His method of ad hoc tariffs is probably about the worst way to raise revenue, but it does show that it is possible to raise large amounts of revenue. The better routes would be raising income taxes on high-end earners and a corporate income tax that we actually collect. (Either mandate companies give the government non-voting shares of corporate stock, or make returns to shareholders the basis for the income tax; proposals that are too simple for great policy minds to understand.)

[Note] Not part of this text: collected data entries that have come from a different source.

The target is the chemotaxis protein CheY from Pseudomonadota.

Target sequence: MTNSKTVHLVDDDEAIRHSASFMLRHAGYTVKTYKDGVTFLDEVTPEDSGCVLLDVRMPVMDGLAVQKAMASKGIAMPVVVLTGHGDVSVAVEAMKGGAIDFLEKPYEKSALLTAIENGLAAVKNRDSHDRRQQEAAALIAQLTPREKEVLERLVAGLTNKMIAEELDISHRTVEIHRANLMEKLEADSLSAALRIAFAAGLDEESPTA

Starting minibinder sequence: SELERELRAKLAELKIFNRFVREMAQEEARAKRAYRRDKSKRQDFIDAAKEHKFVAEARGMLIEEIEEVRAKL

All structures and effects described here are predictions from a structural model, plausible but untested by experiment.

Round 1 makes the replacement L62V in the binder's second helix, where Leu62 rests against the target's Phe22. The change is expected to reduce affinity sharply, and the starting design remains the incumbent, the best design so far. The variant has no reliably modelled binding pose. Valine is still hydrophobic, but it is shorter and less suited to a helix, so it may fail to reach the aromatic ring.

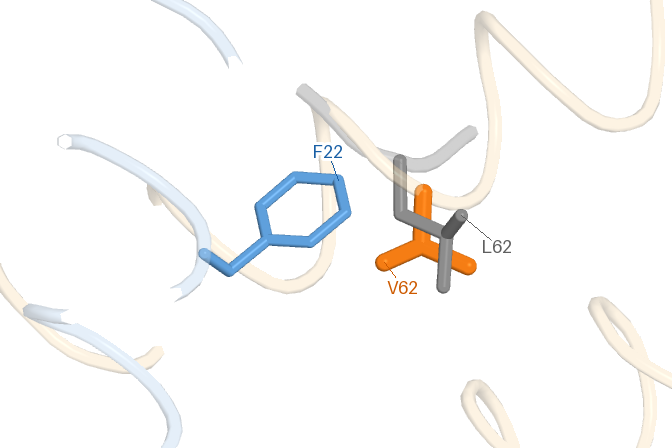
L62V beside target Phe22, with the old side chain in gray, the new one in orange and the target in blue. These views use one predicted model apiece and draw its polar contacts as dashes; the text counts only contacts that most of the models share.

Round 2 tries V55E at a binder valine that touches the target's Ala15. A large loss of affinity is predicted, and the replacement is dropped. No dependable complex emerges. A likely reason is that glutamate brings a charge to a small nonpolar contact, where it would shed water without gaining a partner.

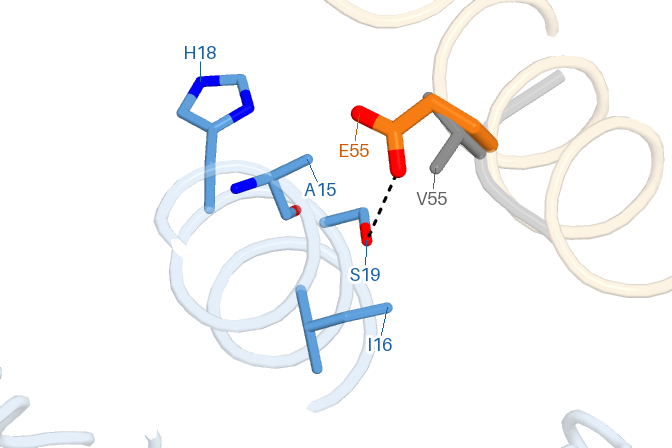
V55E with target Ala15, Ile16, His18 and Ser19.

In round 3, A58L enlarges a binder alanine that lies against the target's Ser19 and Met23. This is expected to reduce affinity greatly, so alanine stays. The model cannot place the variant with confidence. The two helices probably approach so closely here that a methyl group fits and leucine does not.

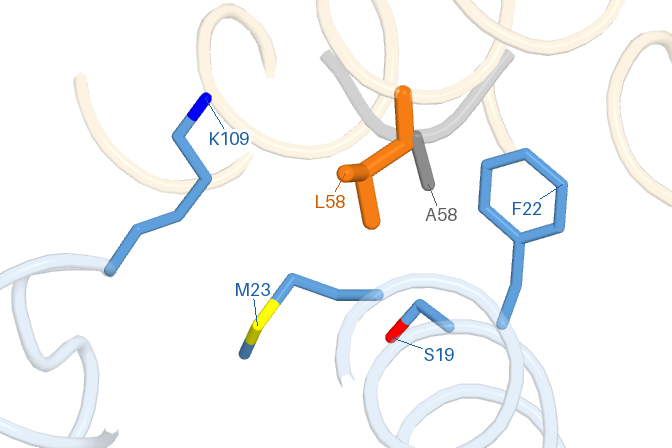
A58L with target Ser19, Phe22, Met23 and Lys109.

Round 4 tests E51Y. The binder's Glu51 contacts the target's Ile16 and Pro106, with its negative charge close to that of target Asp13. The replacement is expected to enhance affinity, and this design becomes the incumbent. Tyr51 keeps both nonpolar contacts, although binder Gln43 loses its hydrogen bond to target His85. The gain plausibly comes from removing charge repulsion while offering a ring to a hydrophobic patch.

We also should apply a modest sales tax to stock trades of say 0.1%. This will hugely reduce the bloat in the financial sector and cost the vast majority of households nothing. The politicians whining that a middle-class family with $400,000 in a 401(k) could end up paying another $100 a year in taxes should be told to eat shit and die. They are shilling for Wall Street: full stop.
Anyhow, the dire budget calculations showing that if we never do anything about deficits, in 2040 or 2050 we will have an incredibly high interest burden might be a good way to employ budget wonks, but they should not be treated as serious basis for policy. We can and do change budgets all the time, and if we do face problems where deficits are pushing the economy beyond its capacity, we know how to raise taxes and, if need be, cut less useful spending.
Moving to universal Medicare will be difficult both politically and practically, but it can be done. Democrats really should have it at the center of their political agenda.